Se trataba de un negocio con el dolor de la gente asociado a un gasto anual que oscilaba en 90 mil millones de pesos en el que se hacía una licitación, incluso una compra consolidada de mil 500 claves, se ponían de acuerdo y nada más vendían mil, y quedaban 500 sin compromiso de venta para que se adquirieran esas 500 por urgencia, ya sin ningún control, y por esas se pagaba dos o tres veces más el costo original.

Se ahorraban en mil productos 10 o 20%, pero en las 500 que no se ofrecían y que eran tratos directos había pérdida; la hacienda pública, “el presupuesto público perdía 200, 300%”. Aseveró que la polémica desatada por el desabasto es alentada por quienes creyeron que los cambios eran superficiales, por lo que advirtió que no habrá gatopardismo en torno a estos procedimientos.

Por su parte el secretario de Salud, Jorge Alcocer, indicó que las adquisiciones que se han concretado fueron hechas en noviembre de 2018, en el gobierno anterior.

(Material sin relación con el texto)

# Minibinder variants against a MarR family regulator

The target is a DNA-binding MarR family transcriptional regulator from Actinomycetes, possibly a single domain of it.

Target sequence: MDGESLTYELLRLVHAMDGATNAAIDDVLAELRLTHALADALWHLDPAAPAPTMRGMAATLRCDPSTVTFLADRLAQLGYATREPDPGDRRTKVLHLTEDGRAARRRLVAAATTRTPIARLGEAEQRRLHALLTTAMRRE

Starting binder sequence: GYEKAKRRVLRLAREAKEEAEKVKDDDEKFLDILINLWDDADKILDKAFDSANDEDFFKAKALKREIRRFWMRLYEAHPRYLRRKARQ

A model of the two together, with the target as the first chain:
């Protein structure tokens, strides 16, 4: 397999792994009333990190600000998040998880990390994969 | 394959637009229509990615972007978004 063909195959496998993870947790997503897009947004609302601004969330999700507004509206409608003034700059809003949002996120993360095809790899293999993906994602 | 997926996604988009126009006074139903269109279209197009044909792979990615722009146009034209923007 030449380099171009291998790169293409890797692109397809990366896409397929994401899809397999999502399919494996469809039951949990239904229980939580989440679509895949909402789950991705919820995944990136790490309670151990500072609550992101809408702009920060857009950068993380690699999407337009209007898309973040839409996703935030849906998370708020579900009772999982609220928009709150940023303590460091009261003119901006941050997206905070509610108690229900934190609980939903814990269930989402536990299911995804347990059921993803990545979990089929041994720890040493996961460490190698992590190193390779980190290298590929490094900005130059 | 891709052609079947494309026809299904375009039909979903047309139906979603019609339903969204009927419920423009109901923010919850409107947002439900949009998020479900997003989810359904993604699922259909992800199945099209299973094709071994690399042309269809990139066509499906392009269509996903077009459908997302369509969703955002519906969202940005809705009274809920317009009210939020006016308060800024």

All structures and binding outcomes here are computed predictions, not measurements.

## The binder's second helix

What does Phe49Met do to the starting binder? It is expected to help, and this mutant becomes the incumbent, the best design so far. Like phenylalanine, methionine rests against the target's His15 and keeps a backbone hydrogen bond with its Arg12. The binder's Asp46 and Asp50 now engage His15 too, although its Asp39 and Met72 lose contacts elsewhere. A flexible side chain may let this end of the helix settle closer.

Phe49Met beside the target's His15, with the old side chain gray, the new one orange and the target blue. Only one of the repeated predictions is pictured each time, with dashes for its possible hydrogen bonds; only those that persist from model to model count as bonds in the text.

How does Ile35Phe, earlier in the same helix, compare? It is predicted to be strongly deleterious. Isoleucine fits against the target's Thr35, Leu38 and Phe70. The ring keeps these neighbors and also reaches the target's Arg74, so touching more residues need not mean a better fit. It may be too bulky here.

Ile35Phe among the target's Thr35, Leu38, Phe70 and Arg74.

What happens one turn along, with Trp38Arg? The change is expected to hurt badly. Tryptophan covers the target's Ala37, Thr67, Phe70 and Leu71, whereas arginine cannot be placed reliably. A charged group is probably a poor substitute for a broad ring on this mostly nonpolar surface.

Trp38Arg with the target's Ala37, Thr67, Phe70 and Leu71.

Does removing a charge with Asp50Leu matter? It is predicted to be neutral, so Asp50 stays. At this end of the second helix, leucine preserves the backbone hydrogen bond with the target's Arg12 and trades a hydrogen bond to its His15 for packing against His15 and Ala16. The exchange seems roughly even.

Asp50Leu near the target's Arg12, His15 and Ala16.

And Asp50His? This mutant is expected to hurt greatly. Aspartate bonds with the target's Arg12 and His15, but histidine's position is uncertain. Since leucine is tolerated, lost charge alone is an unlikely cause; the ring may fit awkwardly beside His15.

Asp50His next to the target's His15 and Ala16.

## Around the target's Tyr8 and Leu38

Sin embargo, anunció que por primera vez se realizará una compra consolidada que incluirá a 22 entidades para reducir costos, pues anteriormente, ante la escasez, se efectuaban compras urgentes a precios tres veces más altos.

López Obrador puso como ejemplo la compra de antirretrovirales para pacientes con VIH, considerados dentro de las compras estratégicas, en la que anteriormente se gastaban 3 mil 200 millones de pesos. Bajo un nuevo esquema de adquisición, para atender a 97 mil pacientes que no cuentan con seguridad social, se redujo el costo 57% con una inversión de mil 700 millones de pesos.

López Obrador destacó el esquema de compra consolidada con los estados porque, en muchos casos, estas partidas federalizadas se desviaban para convertirse en caja chica de los gobiernos locales. Lo que iba para las medicinas se desviaba a otros fines y había sobreprecio en la adquisición de medicamentos y monopolio. “¿Cómo es posible que 10 proveedores abastecieran 80 por ciento de todas las medicinas que compraba el gobierno?”, señaló el mandatario.

Se hizo referencia al caso Tabasco, cuyo gobierno ha enfrentado complicaciones para comprar los medicamentos, ya que las empresas se pusieron de acuerdo con el fin de que sólo algunas concursaran para su venta. El objetivo era reducir la oferta para encarecer los productos.

Alcocer, en tanto, agregó que para el resto del primer semestre el Instituto de Seguridad Social de Tabasco no ha podido adquirir medicamentos, o al menos no todos, porque nadie de la industria farmacéutica ha querido abastecerlo, a pesar de que se cuenta con el presupuesto suficiente.